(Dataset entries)
=======
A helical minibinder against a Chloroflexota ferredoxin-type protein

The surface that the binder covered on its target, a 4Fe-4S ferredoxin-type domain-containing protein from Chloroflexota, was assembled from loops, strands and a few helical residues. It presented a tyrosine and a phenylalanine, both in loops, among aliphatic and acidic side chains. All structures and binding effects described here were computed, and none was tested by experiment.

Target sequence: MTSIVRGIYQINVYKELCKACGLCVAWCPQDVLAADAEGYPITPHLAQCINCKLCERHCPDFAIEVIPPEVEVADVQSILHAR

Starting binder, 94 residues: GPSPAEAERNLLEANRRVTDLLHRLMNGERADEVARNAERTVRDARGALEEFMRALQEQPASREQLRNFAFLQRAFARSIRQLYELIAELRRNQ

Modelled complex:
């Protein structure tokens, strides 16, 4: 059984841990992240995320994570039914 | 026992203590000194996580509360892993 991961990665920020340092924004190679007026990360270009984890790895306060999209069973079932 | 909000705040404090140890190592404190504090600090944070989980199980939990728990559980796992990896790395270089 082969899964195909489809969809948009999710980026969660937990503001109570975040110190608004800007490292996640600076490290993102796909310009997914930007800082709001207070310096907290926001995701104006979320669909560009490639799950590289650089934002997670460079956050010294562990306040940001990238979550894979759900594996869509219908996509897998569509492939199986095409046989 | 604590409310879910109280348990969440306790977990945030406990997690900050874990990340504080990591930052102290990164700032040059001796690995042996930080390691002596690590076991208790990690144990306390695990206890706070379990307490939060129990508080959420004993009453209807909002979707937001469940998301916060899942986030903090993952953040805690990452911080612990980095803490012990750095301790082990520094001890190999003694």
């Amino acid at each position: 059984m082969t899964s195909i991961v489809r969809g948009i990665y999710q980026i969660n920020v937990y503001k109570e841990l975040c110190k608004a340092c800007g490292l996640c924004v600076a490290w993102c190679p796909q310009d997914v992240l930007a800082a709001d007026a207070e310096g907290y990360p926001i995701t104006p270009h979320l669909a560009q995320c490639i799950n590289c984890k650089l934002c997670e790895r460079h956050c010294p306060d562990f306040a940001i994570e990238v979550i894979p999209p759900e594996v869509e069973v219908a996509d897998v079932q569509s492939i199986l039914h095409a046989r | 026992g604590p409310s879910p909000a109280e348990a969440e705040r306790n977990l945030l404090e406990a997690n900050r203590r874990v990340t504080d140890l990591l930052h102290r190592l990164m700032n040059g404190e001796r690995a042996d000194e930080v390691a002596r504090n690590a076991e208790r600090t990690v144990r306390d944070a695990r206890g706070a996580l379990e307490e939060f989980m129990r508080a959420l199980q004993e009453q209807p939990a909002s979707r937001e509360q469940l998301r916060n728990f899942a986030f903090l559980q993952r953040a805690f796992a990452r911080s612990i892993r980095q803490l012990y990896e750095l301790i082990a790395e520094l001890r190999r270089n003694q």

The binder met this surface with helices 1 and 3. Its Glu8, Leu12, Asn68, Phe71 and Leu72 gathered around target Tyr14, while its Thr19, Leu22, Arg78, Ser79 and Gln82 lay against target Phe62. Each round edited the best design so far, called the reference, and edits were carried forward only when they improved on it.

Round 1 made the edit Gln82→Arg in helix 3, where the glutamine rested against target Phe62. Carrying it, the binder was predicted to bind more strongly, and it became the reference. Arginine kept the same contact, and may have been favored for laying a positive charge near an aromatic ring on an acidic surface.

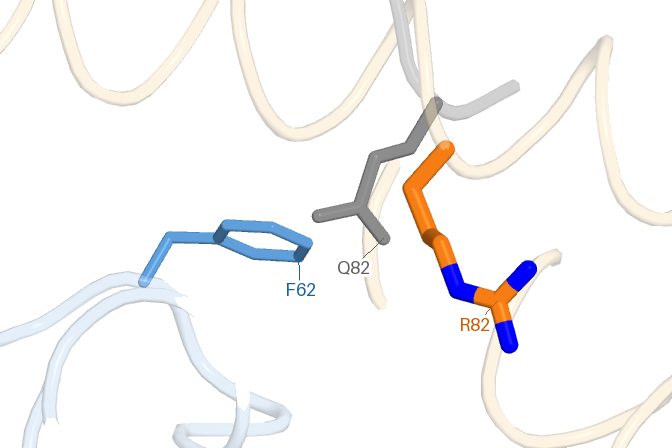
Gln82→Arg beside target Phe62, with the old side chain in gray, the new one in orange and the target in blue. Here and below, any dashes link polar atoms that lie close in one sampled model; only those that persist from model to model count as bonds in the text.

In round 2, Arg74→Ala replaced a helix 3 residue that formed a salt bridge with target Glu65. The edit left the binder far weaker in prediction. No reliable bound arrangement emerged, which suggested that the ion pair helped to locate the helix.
=======
• [WORK ITEM]: Every line above that holds the string "helical" should be copied into the answer.

• [COMPLETED TASK]:
A helical minibinder against a Chloroflexota ferredoxin-type protein
The surface that the binder covered on its target, a 4Fe-4S ferredoxin-type domain-containing protein from Chloroflexota, was assembled from loops, strands and a few helical residues. It presented a tyrosine and a phenylalanine, both in loops, among aliphatic and acidic side chains. All structures and binding effects described here were computed, and none was tested by experiment.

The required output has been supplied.